> [About this task]:
Given the listing below, write out exactly the lines starting with the line that has "His52→Gln laid onto" and going on through the line that has "In silico complex, binder", both kept.

> [Information given]:
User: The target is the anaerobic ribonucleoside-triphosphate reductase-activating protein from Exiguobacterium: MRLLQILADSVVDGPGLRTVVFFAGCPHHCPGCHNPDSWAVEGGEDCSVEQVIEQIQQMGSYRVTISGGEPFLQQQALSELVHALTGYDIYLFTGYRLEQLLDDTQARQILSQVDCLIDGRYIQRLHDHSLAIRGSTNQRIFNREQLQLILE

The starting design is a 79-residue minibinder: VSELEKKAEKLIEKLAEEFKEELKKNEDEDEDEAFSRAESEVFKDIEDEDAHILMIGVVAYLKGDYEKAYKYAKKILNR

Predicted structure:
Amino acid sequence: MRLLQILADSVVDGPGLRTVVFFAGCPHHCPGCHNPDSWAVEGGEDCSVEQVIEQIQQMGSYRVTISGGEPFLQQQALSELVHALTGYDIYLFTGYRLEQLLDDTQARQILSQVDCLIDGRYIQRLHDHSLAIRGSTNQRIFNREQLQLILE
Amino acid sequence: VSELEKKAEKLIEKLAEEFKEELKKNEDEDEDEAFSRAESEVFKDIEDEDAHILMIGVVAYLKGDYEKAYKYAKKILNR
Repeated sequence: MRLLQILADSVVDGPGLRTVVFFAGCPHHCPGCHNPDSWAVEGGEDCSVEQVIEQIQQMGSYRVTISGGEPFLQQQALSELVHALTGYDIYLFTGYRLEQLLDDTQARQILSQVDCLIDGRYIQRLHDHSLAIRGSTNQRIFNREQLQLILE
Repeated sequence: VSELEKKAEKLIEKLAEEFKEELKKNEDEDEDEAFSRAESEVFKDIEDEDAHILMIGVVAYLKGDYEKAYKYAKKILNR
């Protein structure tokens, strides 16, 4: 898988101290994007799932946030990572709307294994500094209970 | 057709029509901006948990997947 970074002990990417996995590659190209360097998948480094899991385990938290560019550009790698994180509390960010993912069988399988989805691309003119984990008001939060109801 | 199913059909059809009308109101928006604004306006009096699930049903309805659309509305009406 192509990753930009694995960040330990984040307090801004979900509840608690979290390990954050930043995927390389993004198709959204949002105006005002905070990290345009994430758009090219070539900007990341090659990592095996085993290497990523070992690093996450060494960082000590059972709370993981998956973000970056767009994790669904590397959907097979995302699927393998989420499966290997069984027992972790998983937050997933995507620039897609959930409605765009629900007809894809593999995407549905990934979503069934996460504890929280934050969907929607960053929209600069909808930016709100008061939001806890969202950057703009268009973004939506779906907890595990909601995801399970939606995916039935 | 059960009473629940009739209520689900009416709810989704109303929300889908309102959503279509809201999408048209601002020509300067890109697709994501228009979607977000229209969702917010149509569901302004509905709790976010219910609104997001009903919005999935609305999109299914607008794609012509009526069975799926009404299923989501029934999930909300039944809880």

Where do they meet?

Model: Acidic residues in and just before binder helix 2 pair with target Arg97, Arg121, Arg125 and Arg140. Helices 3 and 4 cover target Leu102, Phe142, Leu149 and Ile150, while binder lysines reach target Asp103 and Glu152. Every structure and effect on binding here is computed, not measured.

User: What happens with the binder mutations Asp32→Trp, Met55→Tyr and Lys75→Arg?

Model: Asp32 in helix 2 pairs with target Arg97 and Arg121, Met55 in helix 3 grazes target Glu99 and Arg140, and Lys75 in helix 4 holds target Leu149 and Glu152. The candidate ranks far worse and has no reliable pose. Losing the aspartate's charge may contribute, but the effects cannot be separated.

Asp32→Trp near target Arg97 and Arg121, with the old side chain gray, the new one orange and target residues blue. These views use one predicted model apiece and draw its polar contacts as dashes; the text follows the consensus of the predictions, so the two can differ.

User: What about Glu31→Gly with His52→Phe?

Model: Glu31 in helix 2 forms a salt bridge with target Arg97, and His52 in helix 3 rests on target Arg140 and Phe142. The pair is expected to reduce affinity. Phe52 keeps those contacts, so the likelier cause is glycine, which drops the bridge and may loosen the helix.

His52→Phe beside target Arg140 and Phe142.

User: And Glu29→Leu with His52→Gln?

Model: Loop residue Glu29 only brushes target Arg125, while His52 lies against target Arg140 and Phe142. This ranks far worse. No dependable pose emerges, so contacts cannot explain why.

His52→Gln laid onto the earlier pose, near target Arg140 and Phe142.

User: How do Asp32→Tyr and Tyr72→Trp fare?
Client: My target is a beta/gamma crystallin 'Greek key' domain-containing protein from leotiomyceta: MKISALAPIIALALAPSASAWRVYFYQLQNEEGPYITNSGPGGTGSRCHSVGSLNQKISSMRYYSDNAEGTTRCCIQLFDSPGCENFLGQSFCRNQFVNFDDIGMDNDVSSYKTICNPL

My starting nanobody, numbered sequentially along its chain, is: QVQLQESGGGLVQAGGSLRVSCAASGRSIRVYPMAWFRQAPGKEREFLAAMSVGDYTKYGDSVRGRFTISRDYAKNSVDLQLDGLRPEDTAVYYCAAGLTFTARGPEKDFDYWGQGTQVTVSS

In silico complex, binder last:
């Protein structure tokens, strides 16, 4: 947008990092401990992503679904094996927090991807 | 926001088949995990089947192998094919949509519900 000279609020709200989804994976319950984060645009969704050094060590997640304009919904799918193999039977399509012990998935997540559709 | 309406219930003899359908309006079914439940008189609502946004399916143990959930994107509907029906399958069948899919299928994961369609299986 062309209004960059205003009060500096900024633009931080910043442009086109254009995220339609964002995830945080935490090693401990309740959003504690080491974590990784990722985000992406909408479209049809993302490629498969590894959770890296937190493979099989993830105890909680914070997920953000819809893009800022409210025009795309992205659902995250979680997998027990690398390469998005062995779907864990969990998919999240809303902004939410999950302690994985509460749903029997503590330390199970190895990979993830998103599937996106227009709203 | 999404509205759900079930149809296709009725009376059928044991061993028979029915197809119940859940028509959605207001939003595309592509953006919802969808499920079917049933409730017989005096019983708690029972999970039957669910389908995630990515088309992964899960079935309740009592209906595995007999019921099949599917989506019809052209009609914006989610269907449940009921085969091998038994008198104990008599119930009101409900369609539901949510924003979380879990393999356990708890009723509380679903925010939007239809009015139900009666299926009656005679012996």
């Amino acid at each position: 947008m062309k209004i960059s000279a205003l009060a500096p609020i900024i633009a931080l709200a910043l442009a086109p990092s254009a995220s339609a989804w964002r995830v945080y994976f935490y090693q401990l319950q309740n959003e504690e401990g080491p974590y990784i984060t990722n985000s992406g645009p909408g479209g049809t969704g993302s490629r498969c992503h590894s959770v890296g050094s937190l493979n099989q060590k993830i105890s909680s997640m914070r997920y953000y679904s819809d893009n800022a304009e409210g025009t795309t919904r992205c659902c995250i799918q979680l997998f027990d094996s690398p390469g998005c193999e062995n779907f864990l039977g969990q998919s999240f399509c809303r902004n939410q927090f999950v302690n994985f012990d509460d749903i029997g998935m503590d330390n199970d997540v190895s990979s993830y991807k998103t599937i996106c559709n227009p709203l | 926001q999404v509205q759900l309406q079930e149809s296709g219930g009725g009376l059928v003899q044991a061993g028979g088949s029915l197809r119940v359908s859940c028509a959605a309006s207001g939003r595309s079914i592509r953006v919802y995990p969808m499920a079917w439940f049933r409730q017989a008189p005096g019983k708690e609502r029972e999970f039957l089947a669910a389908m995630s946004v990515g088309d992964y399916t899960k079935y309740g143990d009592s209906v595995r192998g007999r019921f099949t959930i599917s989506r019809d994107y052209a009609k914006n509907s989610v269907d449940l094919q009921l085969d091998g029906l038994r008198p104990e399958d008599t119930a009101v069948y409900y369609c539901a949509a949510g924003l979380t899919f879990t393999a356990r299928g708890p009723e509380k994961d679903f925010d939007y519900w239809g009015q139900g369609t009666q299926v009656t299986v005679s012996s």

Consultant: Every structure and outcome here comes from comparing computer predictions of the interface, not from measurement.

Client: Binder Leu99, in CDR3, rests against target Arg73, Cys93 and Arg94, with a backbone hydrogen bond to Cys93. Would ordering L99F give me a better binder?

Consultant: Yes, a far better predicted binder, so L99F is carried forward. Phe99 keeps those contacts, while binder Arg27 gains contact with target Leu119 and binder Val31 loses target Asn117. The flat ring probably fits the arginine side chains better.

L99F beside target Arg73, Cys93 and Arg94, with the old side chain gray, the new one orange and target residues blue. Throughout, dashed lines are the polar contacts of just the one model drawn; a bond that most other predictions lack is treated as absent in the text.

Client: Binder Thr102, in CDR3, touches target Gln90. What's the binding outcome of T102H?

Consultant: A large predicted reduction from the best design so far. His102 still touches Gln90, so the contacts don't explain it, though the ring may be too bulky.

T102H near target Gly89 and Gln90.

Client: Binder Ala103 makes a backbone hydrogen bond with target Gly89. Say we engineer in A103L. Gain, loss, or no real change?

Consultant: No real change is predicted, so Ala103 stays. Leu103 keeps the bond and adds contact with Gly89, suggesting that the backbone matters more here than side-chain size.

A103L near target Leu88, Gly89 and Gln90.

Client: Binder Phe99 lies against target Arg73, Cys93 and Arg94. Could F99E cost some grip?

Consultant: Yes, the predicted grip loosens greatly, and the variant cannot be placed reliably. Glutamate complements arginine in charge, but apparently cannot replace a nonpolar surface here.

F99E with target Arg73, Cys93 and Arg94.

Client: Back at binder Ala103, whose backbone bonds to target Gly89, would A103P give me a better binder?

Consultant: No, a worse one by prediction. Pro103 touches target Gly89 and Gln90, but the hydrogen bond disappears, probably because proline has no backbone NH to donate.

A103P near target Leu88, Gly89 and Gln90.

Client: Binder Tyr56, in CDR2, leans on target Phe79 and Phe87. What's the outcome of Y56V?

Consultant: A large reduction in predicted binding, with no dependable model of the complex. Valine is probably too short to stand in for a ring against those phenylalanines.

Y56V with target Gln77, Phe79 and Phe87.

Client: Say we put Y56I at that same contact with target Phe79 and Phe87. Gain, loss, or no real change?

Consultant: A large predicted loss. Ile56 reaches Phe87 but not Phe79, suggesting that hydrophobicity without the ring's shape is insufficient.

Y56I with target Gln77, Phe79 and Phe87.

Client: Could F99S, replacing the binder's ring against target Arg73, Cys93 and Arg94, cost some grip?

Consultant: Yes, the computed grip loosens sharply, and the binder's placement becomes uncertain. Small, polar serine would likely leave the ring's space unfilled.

> [Completed task]:
His52→Gln laid onto the earlier pose, near target Arg140 and Phe142.

User: How do Asp32→Tyr and Tyr72→Trp fare?
Client: My target is a beta/gamma crystallin 'Greek key' domain-containing protein from leotiomyceta: MKISALAPIIALALAPSASAWRVYFYQLQNEEGPYITNSGPGGTGSRCHSVGSLNQKISSMRYYSDNAEGTTRCCIQLFDSPGCENFLGQSFCRNQFVNFDDIGMDNDVSSYKTICNPL

My starting nanobody, numbered sequentially along its chain, is: QVQLQESGGGLVQAGGSLRVSCAASGRSIRVYPMAWFRQAPGKEREFLAAMSVGDYTKYGDSVRGRFTISRDYAKNSVDLQLDGLRPEDTAVYYCAAGLTFTARGPEKDFDYWGQGTQVTVSS

In silico complex, binder last:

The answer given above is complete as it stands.